As it stands,the lead being built by the Japanese and Germans and Koreans in automotive technology is rapidly becoming insurmountable for GM and Ford.And this lead is going to strengthen the perception of the public that they are dinosaurs.
I blame the managements of Ford and GM for this debacle. I hope many of us with friends and relatives in the auto industry will wish these fine folks a safe harbor in the transplants that are setting up shop throughout the country.Toyota, Nissan, Honda, Hyundai, Daimler may very well find these people worth hiring.Given a strong and innovation driven management, they are known to perform very well. Why else would Toyota and Honda perform well with American workers, the same ones condemned as no good by GM and Ford?
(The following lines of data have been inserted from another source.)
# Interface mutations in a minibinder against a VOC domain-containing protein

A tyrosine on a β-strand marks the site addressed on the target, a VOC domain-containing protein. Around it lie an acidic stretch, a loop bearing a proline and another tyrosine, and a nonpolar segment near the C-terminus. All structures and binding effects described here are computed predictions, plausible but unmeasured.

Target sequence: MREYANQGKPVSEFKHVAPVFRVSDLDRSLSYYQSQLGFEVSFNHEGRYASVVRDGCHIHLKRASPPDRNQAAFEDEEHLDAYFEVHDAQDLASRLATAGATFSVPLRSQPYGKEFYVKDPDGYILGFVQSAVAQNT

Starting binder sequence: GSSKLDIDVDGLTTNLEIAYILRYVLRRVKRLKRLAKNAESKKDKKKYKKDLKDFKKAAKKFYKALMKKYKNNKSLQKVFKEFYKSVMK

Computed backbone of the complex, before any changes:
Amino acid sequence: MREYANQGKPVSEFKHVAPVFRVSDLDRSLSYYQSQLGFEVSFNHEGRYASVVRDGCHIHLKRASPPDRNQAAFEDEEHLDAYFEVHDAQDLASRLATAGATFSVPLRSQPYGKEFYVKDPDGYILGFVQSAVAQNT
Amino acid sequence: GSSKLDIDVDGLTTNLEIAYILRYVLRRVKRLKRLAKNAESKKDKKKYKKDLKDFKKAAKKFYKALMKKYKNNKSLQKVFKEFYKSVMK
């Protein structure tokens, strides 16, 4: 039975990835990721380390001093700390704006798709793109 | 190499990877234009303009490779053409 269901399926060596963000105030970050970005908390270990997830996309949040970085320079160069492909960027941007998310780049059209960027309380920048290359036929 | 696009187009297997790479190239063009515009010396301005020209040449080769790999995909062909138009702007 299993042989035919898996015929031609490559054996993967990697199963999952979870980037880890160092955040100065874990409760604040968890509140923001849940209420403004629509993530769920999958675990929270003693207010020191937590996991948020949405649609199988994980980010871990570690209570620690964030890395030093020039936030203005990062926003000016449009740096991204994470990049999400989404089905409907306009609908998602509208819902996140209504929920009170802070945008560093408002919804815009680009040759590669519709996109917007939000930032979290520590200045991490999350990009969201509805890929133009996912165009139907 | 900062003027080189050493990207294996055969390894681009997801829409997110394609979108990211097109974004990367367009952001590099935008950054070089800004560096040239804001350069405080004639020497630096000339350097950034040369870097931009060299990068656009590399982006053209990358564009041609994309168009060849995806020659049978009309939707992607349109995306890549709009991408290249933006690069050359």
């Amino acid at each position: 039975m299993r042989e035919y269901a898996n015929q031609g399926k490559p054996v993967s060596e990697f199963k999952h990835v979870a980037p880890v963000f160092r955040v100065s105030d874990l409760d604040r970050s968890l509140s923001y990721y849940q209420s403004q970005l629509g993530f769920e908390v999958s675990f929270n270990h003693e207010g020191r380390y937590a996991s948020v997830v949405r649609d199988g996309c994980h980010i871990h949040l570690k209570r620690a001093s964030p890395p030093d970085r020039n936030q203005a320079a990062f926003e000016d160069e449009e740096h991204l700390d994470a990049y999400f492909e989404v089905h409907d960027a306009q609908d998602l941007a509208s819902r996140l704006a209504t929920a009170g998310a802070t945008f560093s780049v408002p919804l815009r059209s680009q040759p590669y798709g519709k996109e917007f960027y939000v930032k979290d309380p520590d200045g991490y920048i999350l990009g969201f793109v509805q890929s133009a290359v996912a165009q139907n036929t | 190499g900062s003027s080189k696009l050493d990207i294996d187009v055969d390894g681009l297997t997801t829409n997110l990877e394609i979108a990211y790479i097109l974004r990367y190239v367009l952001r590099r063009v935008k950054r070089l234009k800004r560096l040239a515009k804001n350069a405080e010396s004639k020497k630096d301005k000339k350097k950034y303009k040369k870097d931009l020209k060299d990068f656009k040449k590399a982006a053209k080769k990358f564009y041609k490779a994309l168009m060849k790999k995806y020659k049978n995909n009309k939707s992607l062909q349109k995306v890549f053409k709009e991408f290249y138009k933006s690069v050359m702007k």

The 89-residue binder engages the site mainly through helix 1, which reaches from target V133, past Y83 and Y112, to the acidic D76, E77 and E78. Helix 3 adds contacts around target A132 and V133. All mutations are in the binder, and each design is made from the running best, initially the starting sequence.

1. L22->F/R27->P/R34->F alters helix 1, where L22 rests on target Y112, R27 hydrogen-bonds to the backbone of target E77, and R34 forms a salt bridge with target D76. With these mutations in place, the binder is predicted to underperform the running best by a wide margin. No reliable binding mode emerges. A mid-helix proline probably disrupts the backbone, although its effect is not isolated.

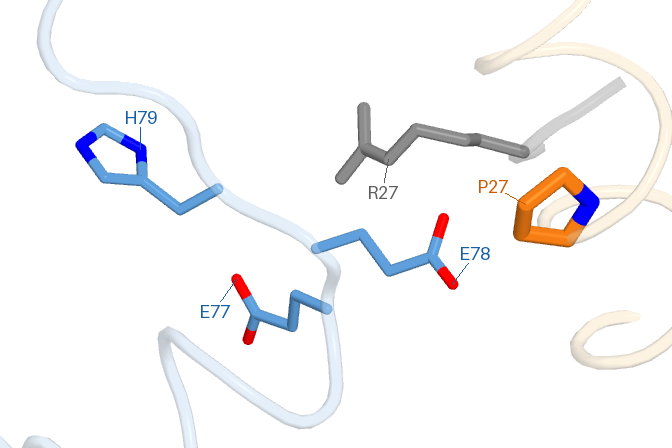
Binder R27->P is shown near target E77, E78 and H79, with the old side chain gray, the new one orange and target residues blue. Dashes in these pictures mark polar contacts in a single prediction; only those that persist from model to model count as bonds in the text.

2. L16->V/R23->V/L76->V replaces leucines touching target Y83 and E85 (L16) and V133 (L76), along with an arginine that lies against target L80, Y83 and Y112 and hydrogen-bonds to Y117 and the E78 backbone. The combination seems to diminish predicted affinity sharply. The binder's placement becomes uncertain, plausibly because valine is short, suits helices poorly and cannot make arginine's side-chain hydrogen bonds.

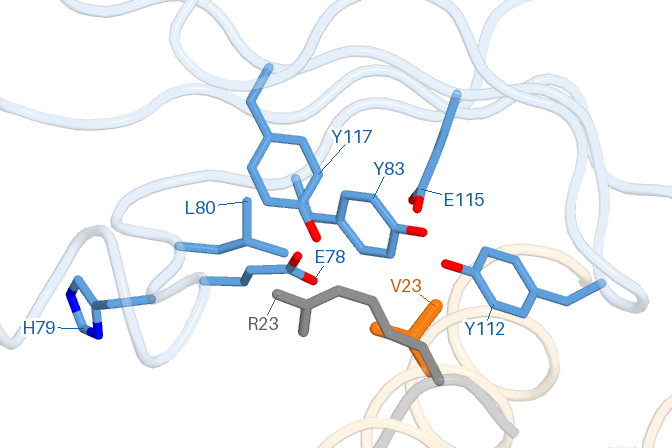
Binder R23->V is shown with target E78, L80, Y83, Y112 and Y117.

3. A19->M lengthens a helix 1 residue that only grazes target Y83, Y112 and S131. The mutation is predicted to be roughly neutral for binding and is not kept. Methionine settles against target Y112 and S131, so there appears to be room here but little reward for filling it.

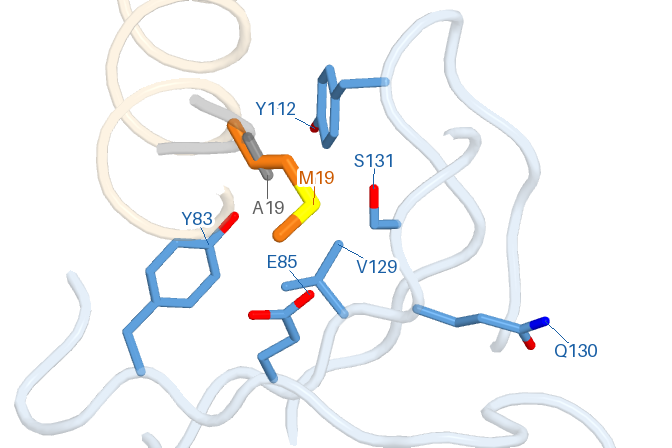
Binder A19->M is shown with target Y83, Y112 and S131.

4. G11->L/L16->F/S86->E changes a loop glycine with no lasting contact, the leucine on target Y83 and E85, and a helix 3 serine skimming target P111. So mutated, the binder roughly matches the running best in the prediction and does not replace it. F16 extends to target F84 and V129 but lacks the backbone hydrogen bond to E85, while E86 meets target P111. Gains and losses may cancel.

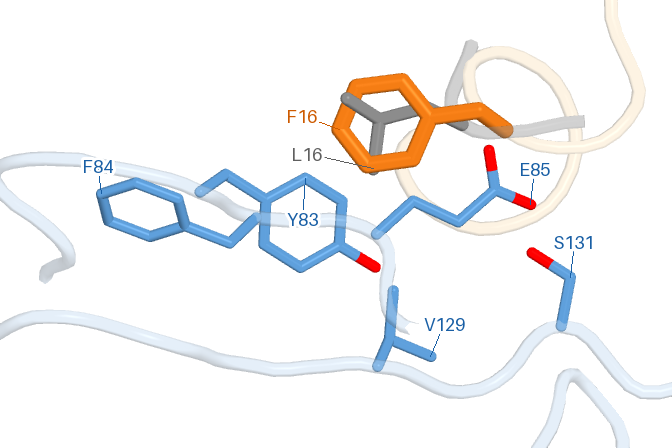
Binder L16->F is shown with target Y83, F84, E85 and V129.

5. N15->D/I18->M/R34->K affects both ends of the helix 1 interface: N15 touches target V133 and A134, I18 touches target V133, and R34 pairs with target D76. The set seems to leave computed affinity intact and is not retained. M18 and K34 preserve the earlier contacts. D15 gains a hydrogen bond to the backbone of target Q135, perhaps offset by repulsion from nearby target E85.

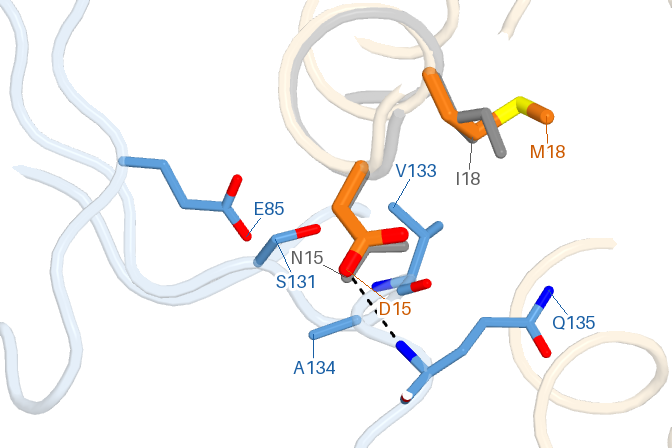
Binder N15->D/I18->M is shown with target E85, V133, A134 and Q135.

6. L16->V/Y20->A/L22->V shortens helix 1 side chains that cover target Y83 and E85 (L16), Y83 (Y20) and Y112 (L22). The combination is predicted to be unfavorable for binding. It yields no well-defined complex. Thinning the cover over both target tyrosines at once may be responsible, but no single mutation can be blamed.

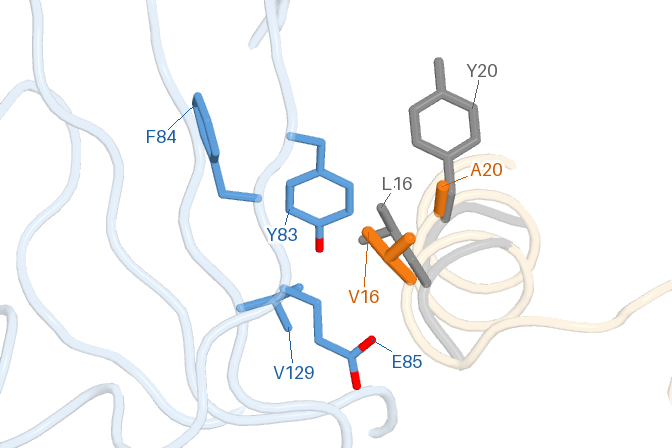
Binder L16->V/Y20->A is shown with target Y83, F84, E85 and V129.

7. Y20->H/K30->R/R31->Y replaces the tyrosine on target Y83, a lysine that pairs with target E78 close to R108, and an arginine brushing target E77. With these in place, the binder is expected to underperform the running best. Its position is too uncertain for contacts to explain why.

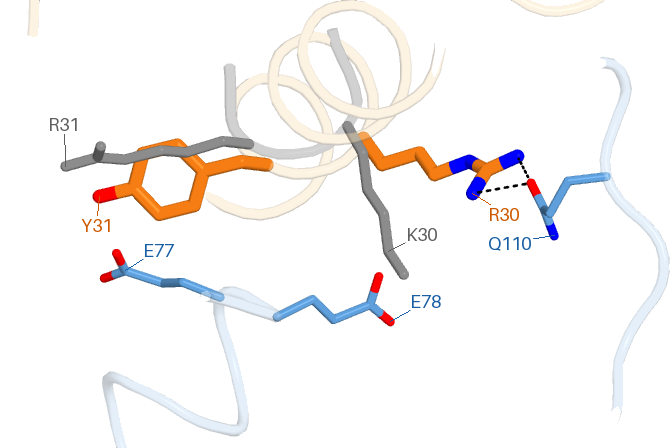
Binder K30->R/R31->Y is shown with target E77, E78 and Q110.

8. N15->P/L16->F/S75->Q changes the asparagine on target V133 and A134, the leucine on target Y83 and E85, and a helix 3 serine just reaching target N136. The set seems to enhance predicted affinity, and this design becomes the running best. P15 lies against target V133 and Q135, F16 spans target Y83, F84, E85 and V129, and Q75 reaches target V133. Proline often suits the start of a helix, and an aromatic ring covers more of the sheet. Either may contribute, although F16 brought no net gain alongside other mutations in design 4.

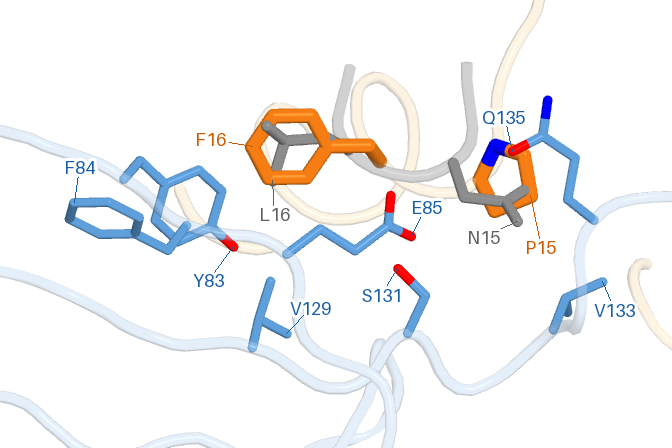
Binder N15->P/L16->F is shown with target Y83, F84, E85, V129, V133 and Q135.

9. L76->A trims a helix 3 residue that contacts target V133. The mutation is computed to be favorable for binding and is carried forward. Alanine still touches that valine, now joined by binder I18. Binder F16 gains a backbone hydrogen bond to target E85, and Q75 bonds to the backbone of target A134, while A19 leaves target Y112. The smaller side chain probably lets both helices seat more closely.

Yes, they know it, but do they really believe it? I’m not so sure. They’ve devoted so many bucks to working to keep congress away from mandating things that would have helped them overcome some of their inertia. There is a blinding context that hits people and warps their viewpoints (I’m a psychologist, so I’m thinking about some social psych research on this sort of thing.) Even when people know what’s going on, they still tend to let what they see affect their judgments, and they resist change even when in their own best interests.
A good example of what you have described is the opposition to Universal healthcare paid for by taxes.It is clear that would remove one of the biggest albatrosses on the necks of all our corporations and, yet, we have all manner of ideologies invoked to stop this fundamentally decent proposal, one that the Europeans and Japanese do not even have a quarrel with.
If that were in place,GM and Ford may have a fighting chance for survival, but in the end the outcome still rests on the ability of their managements to see things clearly and take action before calamity raises its head.